Выбрать главу

Есть формы жизни, выживающие под немыслимым давлением: так выживает абсурд, так существует в нэповской России гротеск «Столбцов» и возникают мистерии Введенского, в которых все о смерти, — но лирическая поэзия в этом мире гибнет, и Маяковский перестал писать лирику вовсе не потому, что избрал не тот путь. Можно было любить советскую власть, а можно — ненавидеть, поэзия дышит, где хочет, она может вдохновляться коммунистическими утопиями, а может — утопией отдельного, частного существования, и вообще убеждения поэта играют тут последнюю роль. В атмосфере постоянного страха и унижения лирика не существует, и Маяковский здесь — лишь один из многих. Писать он не может исключительно потому, что каждый день приходят сообщения о новых арестах, посадках, публичных судах, разоблачениях, ограничениях — словом, обо всем том, что Маяковский ненавидит особенно глубоко и страстно, обо всем, чего он не переносит органически. Сказав Катаняну в марте 1930 года о том, что самое страшное в мире — судить и быть судимым, он выразил то, что составляет основу, тайную суть его личности, и в этом-то смысле он и остается поэтом прежде всего. Он может сколько угодно призывать к уничтожению врагов советской власти и даже лично участвовать в травле, как было в истории с Пильняком и Замятиным; он может писать гневные и довольно фальшивые тексты вроде «Господина народного артиста», но сами расправы — теперь уже физические — никогда не представлялись ему нормальным стилем государственного управления. Война — ладно, война все списывает, в войне рискуют обе стороны; но когда рядом с тобой постоянно работает государственный пресс, уничтожающий беззащитных и бесправных, — жизнь становится невозможна, а сама мысль о творчестве кощунственна.

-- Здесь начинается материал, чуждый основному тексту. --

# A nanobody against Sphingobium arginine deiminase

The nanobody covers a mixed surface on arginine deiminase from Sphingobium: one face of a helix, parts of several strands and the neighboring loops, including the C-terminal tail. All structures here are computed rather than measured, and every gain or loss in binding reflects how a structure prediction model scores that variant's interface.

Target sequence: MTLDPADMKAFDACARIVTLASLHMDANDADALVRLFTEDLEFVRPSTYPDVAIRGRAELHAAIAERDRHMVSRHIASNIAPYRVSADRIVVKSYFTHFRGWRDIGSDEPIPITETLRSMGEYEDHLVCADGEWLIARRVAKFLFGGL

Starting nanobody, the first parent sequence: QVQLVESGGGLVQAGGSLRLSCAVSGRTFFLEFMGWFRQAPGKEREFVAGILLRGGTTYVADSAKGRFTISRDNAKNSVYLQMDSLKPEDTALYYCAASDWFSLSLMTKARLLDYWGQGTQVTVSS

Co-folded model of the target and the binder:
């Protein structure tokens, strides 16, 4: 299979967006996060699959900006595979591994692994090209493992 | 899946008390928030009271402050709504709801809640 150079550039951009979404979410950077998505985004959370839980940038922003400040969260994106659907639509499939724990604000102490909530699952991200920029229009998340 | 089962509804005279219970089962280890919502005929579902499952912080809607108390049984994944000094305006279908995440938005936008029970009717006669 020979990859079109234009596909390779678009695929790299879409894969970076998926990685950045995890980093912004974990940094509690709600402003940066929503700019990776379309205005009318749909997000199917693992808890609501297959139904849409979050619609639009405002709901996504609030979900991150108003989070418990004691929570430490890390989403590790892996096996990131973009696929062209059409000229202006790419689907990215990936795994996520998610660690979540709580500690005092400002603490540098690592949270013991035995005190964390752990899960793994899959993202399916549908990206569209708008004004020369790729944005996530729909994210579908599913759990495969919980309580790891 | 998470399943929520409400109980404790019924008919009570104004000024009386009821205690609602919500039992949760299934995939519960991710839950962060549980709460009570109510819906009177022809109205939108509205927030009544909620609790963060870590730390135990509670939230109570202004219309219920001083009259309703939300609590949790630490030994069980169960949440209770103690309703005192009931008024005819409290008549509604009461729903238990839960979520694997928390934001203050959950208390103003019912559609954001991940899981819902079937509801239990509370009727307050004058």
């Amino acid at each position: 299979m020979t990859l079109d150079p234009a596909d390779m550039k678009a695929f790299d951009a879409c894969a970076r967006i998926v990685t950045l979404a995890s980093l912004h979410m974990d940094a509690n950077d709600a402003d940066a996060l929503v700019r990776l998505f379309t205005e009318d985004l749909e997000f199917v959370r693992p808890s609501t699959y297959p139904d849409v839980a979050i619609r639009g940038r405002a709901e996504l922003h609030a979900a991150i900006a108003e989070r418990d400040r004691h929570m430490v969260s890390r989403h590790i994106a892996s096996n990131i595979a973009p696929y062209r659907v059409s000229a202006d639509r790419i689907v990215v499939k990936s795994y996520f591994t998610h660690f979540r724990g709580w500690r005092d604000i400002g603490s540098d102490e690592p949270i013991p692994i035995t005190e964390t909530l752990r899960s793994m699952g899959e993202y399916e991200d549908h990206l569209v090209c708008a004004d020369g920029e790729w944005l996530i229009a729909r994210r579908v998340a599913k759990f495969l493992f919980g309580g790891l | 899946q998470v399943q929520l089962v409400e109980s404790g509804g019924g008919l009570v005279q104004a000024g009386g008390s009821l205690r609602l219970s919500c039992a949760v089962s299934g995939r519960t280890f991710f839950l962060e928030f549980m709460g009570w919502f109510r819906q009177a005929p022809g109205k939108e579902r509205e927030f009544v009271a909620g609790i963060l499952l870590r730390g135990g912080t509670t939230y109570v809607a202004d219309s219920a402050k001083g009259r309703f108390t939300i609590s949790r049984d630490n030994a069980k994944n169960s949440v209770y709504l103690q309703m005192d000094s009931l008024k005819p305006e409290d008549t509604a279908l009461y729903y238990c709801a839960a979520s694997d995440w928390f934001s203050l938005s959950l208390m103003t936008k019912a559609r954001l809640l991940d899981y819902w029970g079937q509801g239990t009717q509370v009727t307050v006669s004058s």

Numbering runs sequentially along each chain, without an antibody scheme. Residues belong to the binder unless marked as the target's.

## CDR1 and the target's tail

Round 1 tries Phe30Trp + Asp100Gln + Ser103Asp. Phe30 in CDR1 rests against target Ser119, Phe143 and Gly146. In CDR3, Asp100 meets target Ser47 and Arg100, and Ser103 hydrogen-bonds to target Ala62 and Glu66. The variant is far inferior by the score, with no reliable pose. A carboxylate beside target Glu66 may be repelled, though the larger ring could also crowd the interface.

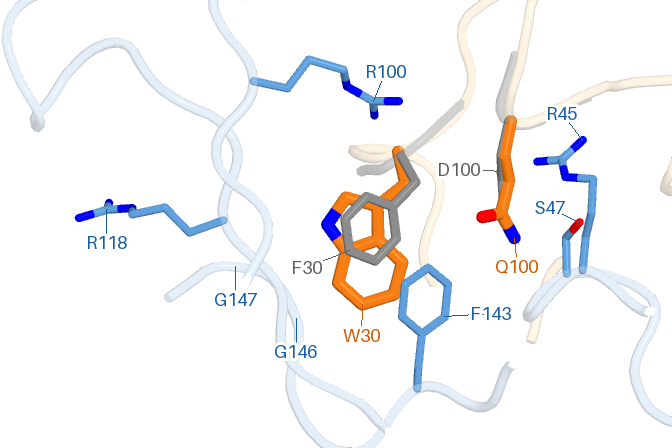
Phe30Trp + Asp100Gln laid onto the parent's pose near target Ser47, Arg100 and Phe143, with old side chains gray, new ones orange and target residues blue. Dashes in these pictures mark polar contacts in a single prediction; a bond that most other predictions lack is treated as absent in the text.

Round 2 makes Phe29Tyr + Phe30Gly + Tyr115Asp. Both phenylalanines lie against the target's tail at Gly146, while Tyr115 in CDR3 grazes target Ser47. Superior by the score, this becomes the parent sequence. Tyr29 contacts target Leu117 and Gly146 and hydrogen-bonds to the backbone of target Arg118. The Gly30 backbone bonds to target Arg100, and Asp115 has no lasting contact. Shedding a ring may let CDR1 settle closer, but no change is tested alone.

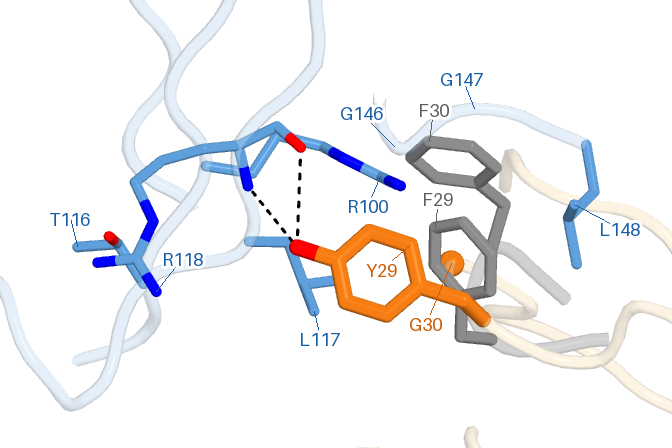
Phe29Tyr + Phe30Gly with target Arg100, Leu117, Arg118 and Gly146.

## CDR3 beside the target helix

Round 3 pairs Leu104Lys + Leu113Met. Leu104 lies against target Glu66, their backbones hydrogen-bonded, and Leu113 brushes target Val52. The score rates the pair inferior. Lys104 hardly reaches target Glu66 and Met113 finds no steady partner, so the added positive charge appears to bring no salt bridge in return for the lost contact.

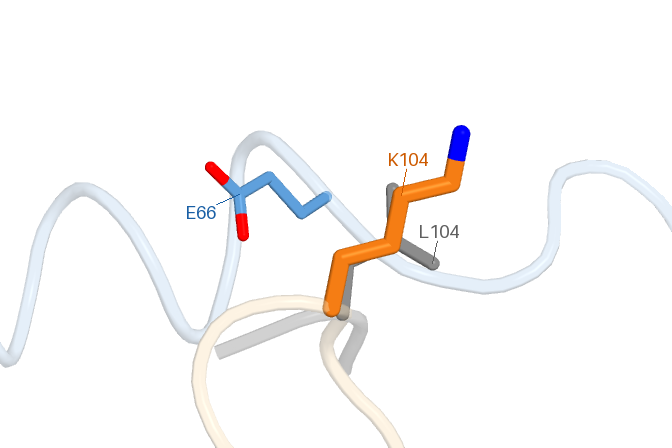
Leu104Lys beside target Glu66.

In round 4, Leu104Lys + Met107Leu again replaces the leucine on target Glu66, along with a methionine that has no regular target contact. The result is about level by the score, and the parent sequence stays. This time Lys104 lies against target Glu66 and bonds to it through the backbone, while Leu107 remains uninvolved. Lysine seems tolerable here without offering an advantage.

Маяковский не перестал верить в советскую власть — думаю, до конца; но ему стало нечем дышать. Он еще не связывает это напрямую с теми идеями, которые десять лет так самоубийственно защищал, но не может не видеть, что к десятилетнему своему юбилею эта революция, которая была единственным смыслом его жизни, пришла совершенно переродившейся. Ошибкой и непростительным упрощением было бы думать, что советская власть с самого своего рождения не занималась ничем, кроме репрессий; еще большая ошибка — думать, что репрессивный уклон начался с «года великого перелома», проклятого двадцать девятого. Главным содержанием всей второй половины двадцатых были именно расправы, суды, поиск новых врагов, — в сущности, утопия кончилась уже при появлении нэпа, но нэп позволял хотя бы дышать. После двадцать пятого дышать все труднее; насквозь проюбилеенный двадцать седьмой — год окончательного прощания с иллюзиями. Все попытки оправдать происходящее ни к чему не приводят, как бессмысленно во время дождя кричать о благотворности холодных обливаний: все равно мокро. Маяковский не может писать потому, что не может дышать. Истинное его завещание — не мертвый, жестяной «Во весь голос», а «Хорошо». И смысл названия этой поэмы совершенно очевиден — ведь первоначально Маяковский назвал ее «Октябрь», но потом выбрал другое название с другим смыслом. «Хорошо» — предсмертное благословение Блока, о чем Маяковский писал в некрологе: «Мы дошли до Детского подъезда. Спрашиваю: „Нравится?“ — „Хорошо“, — сказал Блок, а потом прибавил: „У меня в деревне библиотеку сожгли“».

Поэма Маяковского — такое же предсмертное «Хорошо», сказанное у Детского подъезда. Только не «библиотеку сожгли», а революцию убили, а так — все хорошо.

Аналогий и параллелей с «Двенадцатью» тут множество, но главная — амбивалентное отношение к эпохе, в которой прекрасное сочетается со зверским. Никогда, нигде больше Маяковский не был так откровенен в описании собственной трагедии: «Хорошо» — поэма жестокая, в ней славословия революции, — немногочисленные, кстати, и не слишком громкие, — сочетаются с редким по объективности рассказом о жестокости и мрачности эпохи. Больше того: в ней есть и тоска по «сожженным библиотекам», и предсмертное благословение новым временам, в которых автор уже себя не видит; девятнадцатая главка в этом смысле, пожалуй, лишняя, но образцовая ее фальшь показательна; да, таков голос новой эпохи.